I really appreciate molecular mixology, but I will not be doing it anytime soon on a regular basis. I think that helped me place in the 42 Below comp in Miami -- i was one of around six people in a field of twenty-two that did not use molecular techniques. I used what I had, and that was some old-school bartending skills like communication and some storytelling ability, mixed with clean and sanitary presentation without too much flair. Congratulations on winning the local 42 Below finals and moving on to taking top three in nationals. Now you will get to represent the USA in the Cocktail World Cup in New Zealand. Tell us about the experience up to this point.
Life changing...to be able to say that I am on "Team USA," I wouldn't care if it was pine-wood derby racing -- being able to say that is so cool. I am really lucky to be on a team with two bartenders from two of the top cocktail bars in the country: Steve from Employees Only and Beckaly from Clyde Common in Portland, Oregon, who works with one of the greatest minds and personalities in the industry [Jeffrey Morgenthaler]. We have been communicating non-stop, coming up with recipes and performance pieces. I think that we are going to do well and our performances are going to be killer in New Zealand.

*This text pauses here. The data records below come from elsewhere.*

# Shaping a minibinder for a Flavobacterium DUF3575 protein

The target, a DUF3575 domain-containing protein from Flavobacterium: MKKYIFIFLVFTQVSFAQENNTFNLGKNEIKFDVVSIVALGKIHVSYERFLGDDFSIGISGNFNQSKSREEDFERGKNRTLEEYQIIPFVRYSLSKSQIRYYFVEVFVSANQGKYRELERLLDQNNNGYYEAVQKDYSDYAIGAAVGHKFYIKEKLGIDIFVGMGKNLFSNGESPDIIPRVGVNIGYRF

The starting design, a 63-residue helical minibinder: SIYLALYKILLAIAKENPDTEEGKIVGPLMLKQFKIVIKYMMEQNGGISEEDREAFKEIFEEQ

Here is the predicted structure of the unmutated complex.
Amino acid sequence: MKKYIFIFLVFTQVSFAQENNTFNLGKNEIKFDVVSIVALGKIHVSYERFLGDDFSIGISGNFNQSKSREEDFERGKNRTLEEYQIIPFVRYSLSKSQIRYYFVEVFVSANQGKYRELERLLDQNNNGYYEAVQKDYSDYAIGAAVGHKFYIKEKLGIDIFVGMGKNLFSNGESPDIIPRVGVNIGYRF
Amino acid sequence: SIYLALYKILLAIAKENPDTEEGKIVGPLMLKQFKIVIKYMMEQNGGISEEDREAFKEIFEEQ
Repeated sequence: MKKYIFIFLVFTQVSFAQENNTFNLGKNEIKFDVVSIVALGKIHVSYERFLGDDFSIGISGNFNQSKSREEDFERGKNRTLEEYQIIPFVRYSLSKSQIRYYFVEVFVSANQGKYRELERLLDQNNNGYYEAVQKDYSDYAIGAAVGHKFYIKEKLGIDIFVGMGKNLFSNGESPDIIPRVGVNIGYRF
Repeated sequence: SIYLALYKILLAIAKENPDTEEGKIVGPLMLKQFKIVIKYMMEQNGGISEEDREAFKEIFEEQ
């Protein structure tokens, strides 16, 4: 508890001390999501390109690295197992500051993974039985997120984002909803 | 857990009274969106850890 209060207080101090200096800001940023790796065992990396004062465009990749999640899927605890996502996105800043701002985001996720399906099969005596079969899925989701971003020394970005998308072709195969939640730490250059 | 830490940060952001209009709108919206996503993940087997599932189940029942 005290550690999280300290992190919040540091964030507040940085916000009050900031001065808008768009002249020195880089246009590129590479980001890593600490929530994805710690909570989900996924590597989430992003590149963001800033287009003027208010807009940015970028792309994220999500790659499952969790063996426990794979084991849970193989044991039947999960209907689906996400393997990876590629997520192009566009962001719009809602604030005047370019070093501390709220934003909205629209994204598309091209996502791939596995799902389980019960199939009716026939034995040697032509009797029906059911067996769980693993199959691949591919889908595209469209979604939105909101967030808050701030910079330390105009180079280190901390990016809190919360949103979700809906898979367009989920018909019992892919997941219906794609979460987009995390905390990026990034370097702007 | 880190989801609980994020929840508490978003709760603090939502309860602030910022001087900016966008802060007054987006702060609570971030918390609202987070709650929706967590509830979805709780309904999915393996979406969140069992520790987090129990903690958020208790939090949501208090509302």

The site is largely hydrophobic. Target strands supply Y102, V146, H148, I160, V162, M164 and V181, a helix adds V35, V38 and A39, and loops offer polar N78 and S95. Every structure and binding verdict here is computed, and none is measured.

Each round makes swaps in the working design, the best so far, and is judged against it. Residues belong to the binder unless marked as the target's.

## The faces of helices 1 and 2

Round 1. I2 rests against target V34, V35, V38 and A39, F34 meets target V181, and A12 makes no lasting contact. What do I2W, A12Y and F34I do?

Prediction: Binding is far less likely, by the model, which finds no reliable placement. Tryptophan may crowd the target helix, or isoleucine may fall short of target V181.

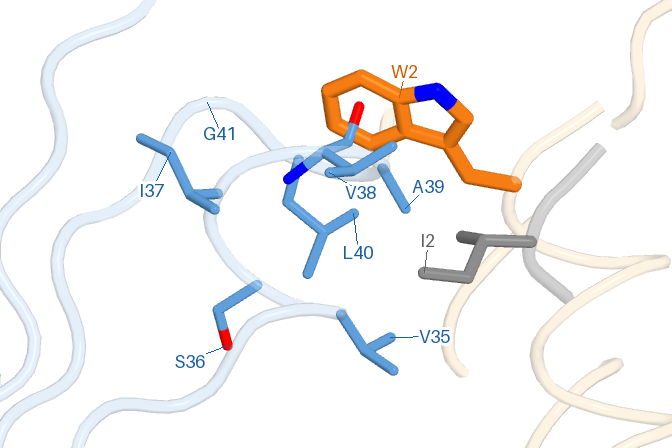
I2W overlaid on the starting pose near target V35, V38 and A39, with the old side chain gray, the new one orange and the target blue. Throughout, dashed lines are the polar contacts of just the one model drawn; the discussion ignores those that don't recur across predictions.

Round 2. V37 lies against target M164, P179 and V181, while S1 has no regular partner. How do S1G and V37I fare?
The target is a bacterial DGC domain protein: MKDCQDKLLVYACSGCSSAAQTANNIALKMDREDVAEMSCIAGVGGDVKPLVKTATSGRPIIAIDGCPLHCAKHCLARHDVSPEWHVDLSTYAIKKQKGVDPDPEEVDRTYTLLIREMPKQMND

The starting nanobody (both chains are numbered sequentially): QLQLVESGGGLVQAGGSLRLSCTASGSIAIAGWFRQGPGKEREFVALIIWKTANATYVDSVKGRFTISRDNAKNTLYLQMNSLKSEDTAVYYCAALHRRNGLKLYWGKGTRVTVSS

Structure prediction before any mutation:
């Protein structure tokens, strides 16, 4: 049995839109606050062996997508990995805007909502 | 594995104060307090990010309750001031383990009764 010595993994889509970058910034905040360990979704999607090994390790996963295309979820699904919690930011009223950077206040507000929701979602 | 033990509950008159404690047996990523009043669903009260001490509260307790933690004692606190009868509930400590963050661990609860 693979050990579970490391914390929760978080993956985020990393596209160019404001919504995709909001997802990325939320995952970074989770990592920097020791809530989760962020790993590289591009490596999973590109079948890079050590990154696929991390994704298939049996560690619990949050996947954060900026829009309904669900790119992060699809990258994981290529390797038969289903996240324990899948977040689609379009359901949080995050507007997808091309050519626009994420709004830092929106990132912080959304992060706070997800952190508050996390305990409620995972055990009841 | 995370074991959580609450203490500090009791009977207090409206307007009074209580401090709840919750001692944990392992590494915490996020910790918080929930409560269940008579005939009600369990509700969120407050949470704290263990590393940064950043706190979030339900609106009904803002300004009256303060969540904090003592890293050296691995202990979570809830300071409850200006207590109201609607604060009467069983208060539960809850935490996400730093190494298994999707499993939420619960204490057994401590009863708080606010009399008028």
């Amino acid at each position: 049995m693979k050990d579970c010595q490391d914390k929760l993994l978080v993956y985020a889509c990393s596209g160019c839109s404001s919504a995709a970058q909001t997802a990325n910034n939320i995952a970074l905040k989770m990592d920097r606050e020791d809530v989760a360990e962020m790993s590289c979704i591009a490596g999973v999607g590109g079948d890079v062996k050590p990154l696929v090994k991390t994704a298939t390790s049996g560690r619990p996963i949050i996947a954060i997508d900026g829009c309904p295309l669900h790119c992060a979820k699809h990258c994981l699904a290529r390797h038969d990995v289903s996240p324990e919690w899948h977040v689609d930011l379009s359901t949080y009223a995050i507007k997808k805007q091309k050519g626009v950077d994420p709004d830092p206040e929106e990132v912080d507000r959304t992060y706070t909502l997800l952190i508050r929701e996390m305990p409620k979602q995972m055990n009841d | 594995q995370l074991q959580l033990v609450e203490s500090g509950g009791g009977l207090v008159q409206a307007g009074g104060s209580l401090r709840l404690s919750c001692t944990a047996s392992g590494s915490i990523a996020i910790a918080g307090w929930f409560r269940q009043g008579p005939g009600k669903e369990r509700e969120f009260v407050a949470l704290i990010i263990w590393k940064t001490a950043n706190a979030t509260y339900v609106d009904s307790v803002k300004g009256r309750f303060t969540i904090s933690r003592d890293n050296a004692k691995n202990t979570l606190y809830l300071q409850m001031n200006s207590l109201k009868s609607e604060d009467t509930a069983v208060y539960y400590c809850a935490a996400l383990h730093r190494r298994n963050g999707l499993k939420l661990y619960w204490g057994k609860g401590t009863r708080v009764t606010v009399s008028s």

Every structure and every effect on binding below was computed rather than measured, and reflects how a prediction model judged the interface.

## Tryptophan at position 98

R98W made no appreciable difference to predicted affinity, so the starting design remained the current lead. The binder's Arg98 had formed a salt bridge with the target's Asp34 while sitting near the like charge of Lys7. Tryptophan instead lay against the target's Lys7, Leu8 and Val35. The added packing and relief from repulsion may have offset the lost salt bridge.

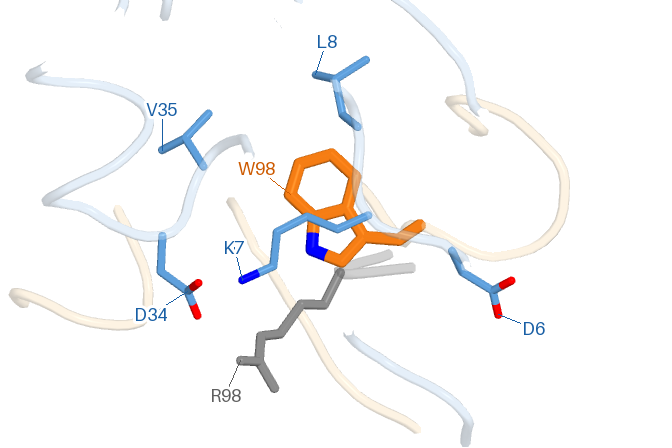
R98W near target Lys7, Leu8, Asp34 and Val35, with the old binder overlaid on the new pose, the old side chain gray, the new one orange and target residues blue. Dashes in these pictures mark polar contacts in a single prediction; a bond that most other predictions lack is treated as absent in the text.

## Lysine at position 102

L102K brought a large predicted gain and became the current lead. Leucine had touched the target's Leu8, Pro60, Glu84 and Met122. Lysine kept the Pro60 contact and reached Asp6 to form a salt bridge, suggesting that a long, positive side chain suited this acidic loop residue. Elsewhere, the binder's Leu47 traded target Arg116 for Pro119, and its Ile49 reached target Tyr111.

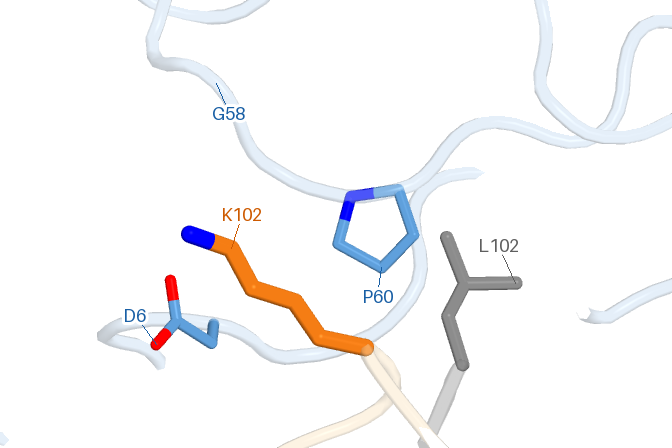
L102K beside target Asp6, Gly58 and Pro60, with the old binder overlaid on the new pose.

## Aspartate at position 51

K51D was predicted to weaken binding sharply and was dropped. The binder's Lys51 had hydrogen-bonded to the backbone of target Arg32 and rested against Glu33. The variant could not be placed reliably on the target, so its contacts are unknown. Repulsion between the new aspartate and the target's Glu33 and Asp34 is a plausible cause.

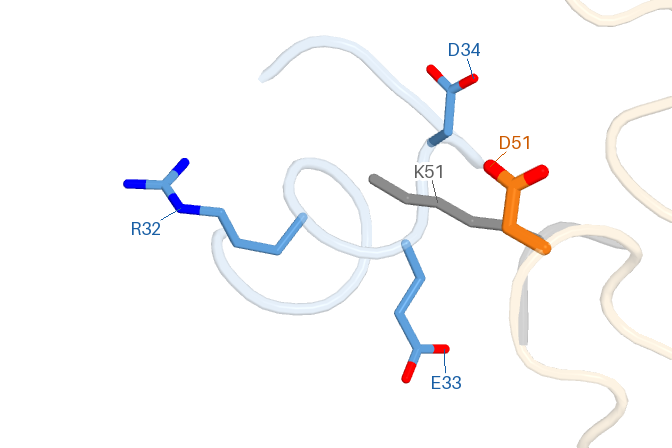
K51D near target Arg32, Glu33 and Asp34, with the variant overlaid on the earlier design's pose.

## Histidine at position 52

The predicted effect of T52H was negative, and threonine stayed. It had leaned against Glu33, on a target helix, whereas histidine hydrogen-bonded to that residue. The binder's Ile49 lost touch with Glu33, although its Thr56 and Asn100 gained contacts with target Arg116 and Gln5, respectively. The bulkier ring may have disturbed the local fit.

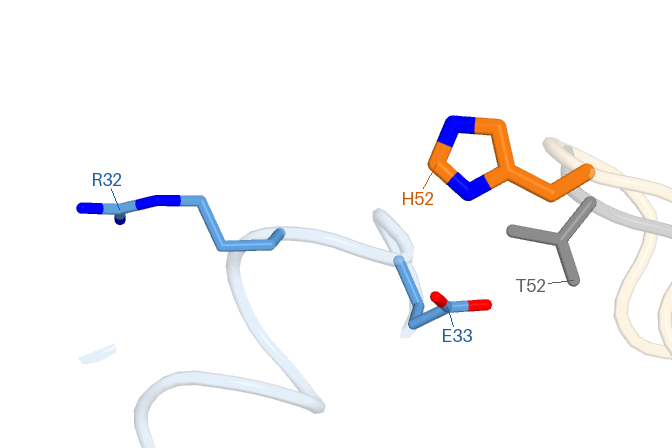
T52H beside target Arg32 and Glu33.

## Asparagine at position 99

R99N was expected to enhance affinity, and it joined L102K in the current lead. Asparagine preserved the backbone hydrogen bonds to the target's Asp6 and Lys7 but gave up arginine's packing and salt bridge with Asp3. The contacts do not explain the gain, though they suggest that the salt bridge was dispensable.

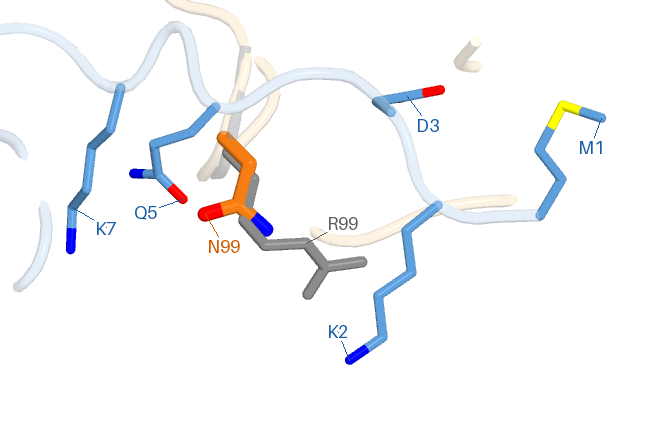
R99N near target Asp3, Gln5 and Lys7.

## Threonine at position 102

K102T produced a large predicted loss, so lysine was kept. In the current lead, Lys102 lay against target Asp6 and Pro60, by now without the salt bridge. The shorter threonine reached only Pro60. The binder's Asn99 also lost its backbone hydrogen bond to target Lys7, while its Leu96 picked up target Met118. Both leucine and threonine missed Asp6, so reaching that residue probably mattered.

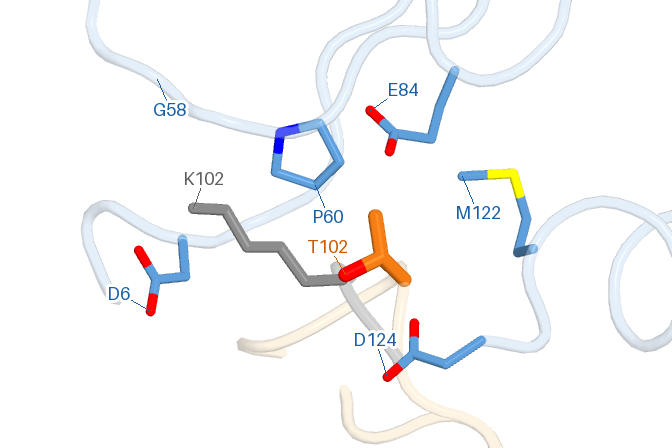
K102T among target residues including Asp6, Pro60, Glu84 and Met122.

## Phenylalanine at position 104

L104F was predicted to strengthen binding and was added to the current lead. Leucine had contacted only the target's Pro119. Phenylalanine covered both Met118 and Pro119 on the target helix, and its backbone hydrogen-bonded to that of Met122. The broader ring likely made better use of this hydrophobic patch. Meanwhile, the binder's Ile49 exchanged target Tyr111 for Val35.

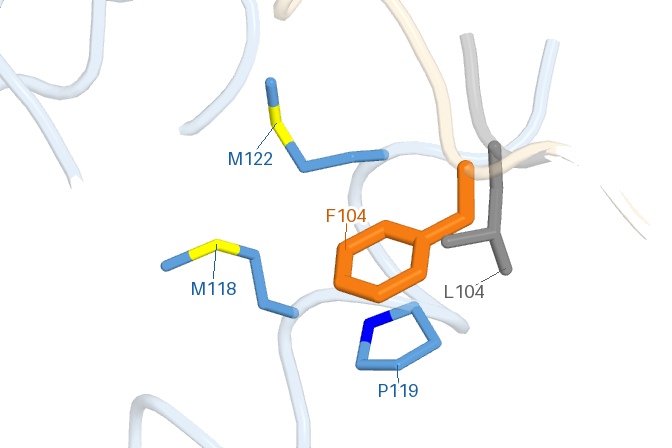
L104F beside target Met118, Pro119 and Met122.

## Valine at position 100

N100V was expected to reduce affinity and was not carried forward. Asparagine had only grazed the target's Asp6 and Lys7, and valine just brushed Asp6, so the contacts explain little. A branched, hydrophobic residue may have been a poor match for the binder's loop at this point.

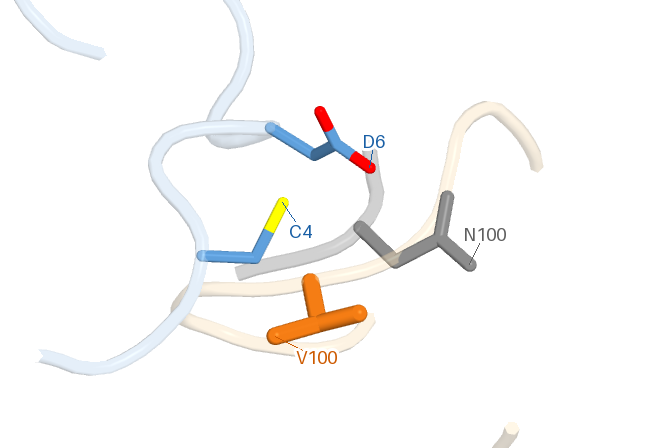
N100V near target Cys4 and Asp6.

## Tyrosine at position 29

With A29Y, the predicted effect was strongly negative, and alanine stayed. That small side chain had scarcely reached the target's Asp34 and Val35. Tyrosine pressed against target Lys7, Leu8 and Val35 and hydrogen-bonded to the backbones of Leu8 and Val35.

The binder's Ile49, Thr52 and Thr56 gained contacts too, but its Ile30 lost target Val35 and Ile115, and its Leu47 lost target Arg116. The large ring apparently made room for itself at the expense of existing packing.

I have to admit that I am terrified of heights and I will be asked to bungie jump, and I am still deciding how I am going to get out of it. What are you in for in New Zealand? What are the plans?
To me, it is business first -- as dorky as that sounds. I am there to learn as much as possible and try to win. My buddy Mark Stoddard explained to me that three countries are tied over the history of the comp, each with two golds. The U.S. is one of those countries, so truth be told I want us to be the first with three golds in the Cocktail World Cup.
What has driven, motivated you and influenced you over the course of your career? Service is the first thing I think of. I want to treat people right. Show them things that they have never thought about. With this comes learning and exploring with recipes and all other aspects of service. I love what I do and I want people to see that. I want to give guest an experience that they can't have somewhere else. You may be able to get a specific cocktail anywhere, but to have someone make your day better while you are sitting at their bar -- that is what bartending should be all about. Right now I mainly work with training our staff, and the first thing I want to instill in them is service. What's your spirit animal?
Funny you should ask... I am a bit crazy and actually took a workshop six months ago on Shamanism in Boulder. My spirit animal is a Grizzly; he is pretty chill. We hang on the beach and talk around a campfire. He gives pretty good advice. Can you share your winning recipe with us?
Hell, no. Actually, yes I can:
1.5 oz. 42 Below Honey 1 oz. Honey vanilla chamomile tea .5 oz. lime juice .75 oz. rhubarb honey white vinegar syrup 1 bar spoon of Art of the Age Rhuby .25 oz. cream
Shake all ingredients, strain into a chilled cocktail glass.
Garnished with a Ken Kody's-made vanilla sugar wafer topped with rhubarb jam!
Best of luck to Ken: Bring home that gold and let's have a drink when you get back!